– Холодно всегда.
Фйола на берег ходит даже без меня и с каждым днём всё темнее её глаза. Жизни в ней нет, угасает она, теряет душу свою, часть которой за море ушла. Я ничем ей помочь не могу. Ей нужно было идти с ним, но она выбрала меня. По привычке, по старой жизни своей, которую знала.
Месяц за месяцем следом, и от сестры остался один стебелёк. Ей нужна капля моря, но море солёное не кормит её. Силы себе забирает и шепчет ей не то, что мне: он вернётся однажды, придёт и тебя с собой заберёт.
Но это не волны шуршат, а облезлая душа.
Мы вместе гуляем, клуш шугаем, а те норовят подобраться поближе. Топают лапками, кричат на море, на нас, на себя, а к берегу что-то несёт. Что-то совсем не морское.
Сестрица взгляд свой заостряет, и я следом за ней. Бутылка, а в бутылке письмо. Послание до нас чьё-то дошло. Его волны к берегу гонят и от берега забирают.
– Может, прыгнуть за ним? – шепчет зачарованно Фйола.
– Не дури! – прикрикиваю я, а море шальное расходится.
Фйола шагает вперёд, а я за тяпку удерживаю, не даю ступить ближе.
– Сама доплывёт.
– А если нет? А если это Ари написал? – Ветер разгоняется, по лицу лупит, я обхватываю сестру за талию и ступаю на ногу больную. – Эйстейнн, отпусти!
– Нет! Если в воду ты прыгнешь, замёрзнешь насмерть!
– Я вернусь и отогреюсь! Отпусти!
Бутылка на волнах резвых колышется, и море её к нашим ногам выплёвывает. Фйола ахает, падает на колени, а я её силами всеми держу. Знаю, что проклятие в этой бутылке, сестрицу глупую оно зазывает.
Боль в корявой ноге ожесточается, я стону и разжимаю руки, а Фйола на живот и к бутылке, в руки берёт и выдирает пробку зубами.
Я к ней падаю, коленями о камни прибрежные бьюсь, руками тянусь, шипя, но сестрица знает, ей достаточно увернуться – и я не достану, но по рукам ударю. Фйола бутылку отпускает, та нескладно вылетает и со звоном стенающим разбивается. Так крепко держала и так резко отпустила.
Я на Фйолу наваливаюсь, только бы на стекло не налетела, а она свои короткие пальчики тянет – до бежевого свертка с посланием внутри.
– Эйстенн, слезь! – тужится она и пытается подняться, а моя нога от боли прошедшей кричит, шрамы ожили и закровоточили, ветер вместе с нами бушует, а море раздумывает, забрать или нет эту жалкую бумажку.

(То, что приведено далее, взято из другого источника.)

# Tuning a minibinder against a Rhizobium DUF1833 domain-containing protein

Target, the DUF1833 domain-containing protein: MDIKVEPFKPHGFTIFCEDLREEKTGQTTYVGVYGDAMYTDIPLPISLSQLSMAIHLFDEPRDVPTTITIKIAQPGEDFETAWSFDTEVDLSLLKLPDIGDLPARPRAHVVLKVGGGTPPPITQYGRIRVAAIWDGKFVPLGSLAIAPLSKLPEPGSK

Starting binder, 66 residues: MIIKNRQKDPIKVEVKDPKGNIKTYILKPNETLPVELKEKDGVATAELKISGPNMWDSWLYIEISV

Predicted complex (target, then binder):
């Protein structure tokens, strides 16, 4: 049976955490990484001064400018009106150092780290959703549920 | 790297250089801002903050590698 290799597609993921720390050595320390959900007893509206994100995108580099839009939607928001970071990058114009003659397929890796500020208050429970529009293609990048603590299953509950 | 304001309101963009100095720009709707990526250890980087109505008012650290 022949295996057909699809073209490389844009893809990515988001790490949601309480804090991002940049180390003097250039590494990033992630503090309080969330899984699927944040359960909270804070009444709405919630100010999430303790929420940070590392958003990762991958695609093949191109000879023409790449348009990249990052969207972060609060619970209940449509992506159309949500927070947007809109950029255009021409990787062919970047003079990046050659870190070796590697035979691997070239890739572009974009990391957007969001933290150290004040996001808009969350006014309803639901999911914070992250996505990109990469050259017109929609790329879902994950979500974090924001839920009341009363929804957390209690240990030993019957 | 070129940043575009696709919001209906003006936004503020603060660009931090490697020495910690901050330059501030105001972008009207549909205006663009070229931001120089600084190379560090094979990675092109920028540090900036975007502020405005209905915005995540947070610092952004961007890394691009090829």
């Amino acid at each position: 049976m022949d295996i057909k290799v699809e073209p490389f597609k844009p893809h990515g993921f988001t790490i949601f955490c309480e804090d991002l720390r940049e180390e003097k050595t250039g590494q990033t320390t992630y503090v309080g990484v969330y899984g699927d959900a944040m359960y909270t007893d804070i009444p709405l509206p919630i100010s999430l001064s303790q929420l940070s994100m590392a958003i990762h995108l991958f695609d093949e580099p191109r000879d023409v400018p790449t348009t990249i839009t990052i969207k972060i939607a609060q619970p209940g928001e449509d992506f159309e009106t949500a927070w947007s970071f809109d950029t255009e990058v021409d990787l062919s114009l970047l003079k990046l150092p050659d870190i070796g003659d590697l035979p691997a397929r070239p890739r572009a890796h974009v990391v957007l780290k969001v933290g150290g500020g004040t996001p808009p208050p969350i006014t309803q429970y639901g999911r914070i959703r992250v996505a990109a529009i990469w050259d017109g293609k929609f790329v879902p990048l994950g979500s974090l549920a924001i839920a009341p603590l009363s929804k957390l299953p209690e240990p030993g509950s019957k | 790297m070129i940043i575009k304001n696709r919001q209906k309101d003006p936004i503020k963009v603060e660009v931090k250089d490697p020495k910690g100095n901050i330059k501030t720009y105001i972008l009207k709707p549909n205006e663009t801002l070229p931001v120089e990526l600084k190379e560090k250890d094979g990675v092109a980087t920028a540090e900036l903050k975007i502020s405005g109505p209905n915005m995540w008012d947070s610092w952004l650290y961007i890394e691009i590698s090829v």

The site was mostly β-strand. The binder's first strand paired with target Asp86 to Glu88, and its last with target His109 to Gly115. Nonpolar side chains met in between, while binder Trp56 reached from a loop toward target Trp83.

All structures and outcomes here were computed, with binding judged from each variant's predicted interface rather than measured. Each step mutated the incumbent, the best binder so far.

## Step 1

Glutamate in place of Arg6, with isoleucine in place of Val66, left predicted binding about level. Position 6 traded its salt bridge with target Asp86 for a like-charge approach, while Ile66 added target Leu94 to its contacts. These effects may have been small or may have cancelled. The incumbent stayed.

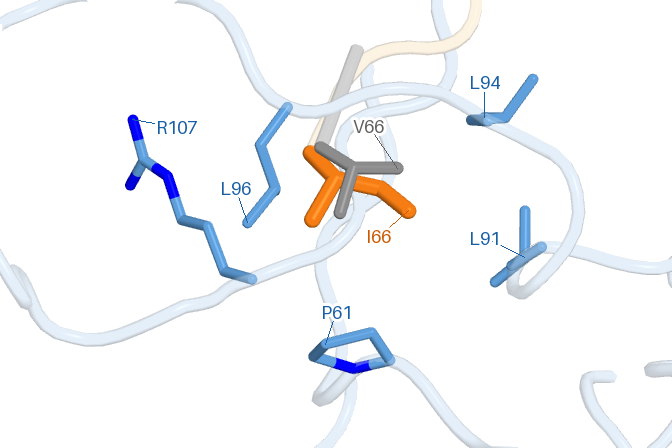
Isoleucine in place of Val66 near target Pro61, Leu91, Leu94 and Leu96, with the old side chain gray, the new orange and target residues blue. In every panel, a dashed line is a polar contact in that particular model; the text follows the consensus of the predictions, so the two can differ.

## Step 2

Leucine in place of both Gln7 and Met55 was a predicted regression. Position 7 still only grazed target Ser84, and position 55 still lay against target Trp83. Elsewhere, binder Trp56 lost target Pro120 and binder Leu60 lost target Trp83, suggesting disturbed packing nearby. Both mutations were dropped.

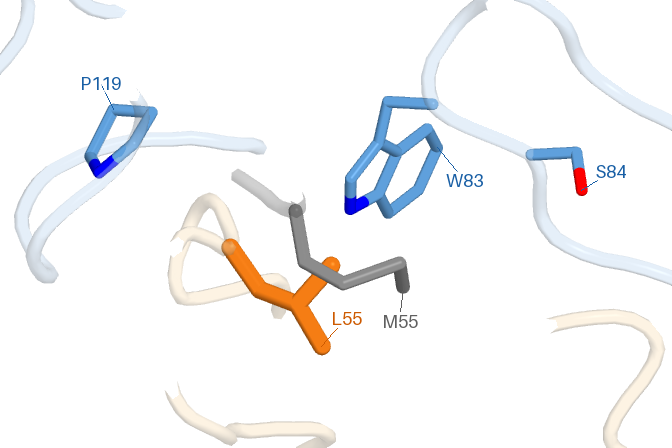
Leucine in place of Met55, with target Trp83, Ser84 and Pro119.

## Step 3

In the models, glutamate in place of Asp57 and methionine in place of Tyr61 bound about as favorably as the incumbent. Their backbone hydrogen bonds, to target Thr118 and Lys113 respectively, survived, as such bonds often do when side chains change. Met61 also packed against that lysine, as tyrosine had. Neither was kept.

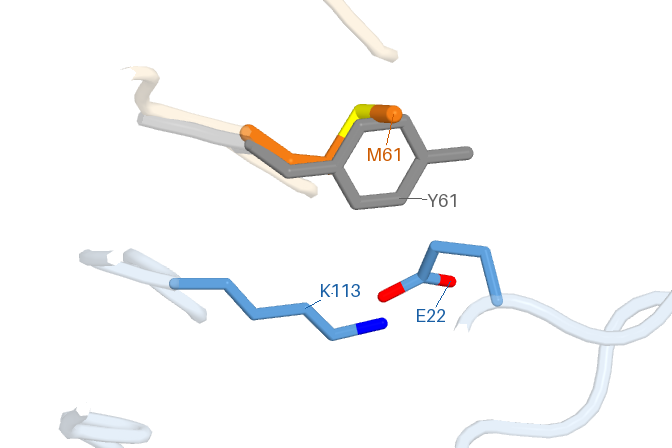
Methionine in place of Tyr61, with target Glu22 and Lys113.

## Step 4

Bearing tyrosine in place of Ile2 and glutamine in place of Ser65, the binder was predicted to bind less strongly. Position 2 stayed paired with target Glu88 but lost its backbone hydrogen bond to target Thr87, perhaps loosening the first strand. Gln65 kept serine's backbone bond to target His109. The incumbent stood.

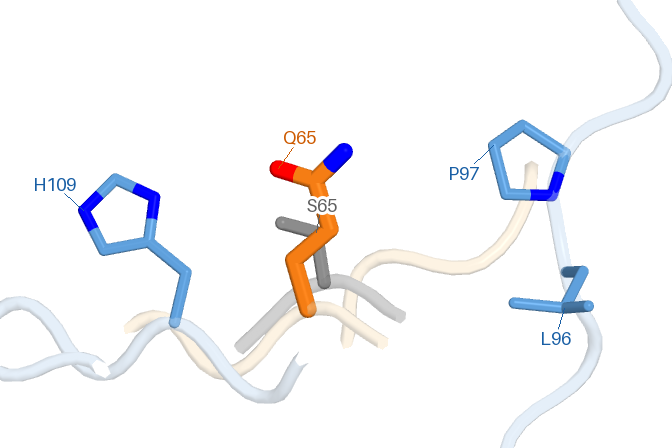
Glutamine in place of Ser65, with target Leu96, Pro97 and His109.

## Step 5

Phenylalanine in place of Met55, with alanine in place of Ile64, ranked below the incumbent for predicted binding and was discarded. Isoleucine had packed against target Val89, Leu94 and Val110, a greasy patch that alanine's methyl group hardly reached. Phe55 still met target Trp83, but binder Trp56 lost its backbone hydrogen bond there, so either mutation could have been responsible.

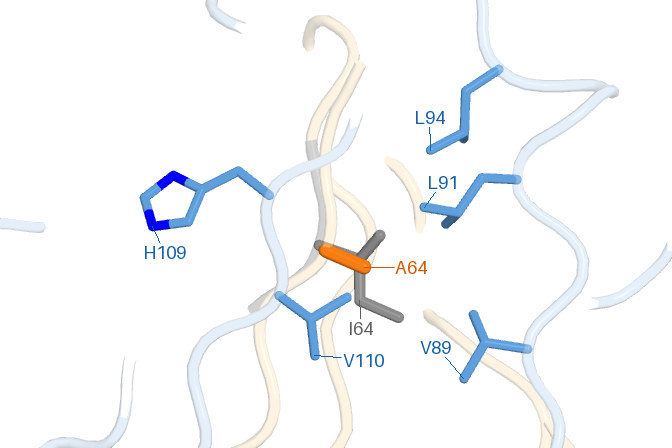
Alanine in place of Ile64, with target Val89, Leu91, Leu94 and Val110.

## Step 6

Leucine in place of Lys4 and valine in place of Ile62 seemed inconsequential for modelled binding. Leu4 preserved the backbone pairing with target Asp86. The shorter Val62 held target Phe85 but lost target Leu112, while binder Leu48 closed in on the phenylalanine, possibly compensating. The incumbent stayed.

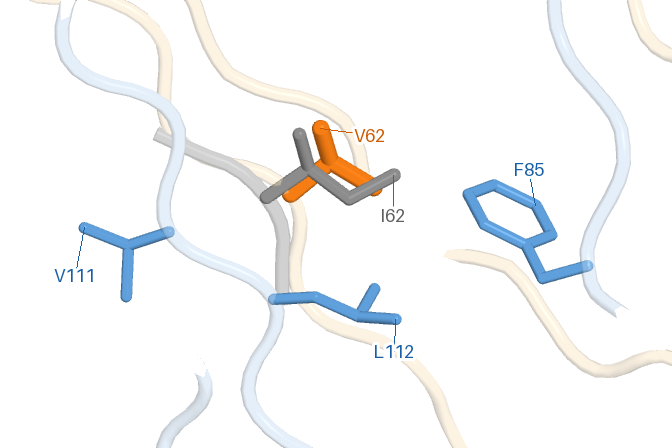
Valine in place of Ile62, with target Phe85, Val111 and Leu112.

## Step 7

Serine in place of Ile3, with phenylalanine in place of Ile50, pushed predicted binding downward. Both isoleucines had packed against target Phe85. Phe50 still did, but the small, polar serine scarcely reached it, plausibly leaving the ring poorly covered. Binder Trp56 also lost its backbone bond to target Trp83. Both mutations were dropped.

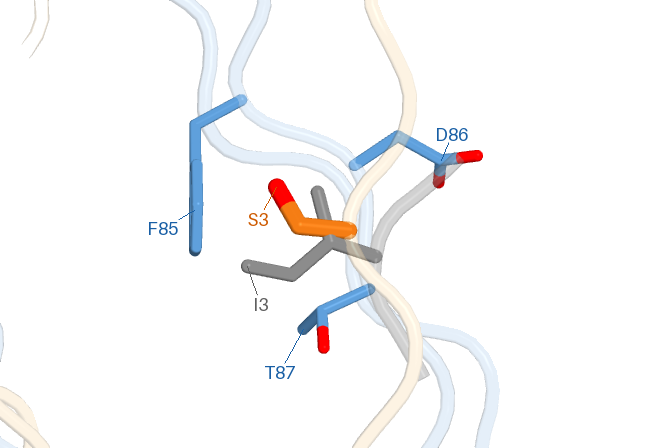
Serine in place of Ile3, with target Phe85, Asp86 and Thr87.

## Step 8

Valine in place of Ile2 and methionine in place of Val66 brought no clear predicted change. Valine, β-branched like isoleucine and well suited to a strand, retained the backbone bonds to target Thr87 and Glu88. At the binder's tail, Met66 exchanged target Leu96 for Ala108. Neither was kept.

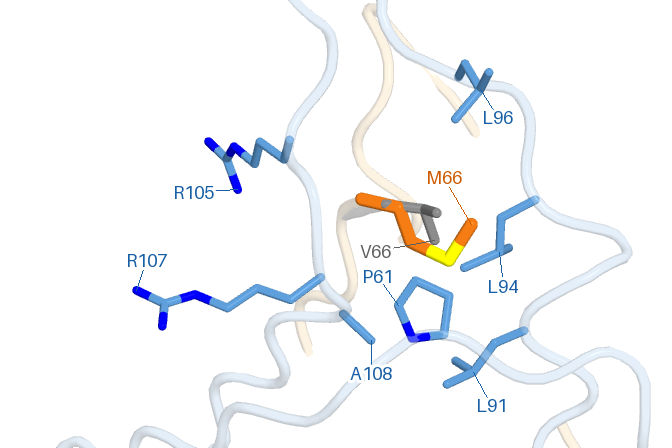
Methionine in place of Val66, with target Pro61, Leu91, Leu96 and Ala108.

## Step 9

Фйола брыкается, духом сопротивляется и падает, оседает, по земле стелется, а я выдыхаю. Глоткой воздух солёный вкушаю и в следующий миг понимаю: сестрица меня обманула, чтобы бдительность я ослабил. Она из-под меня вырывается, бумажку хватает, а я лицом вниз падаю, руки не успеваю подставить. Чайки смеются, море стонет: как ты это допустил?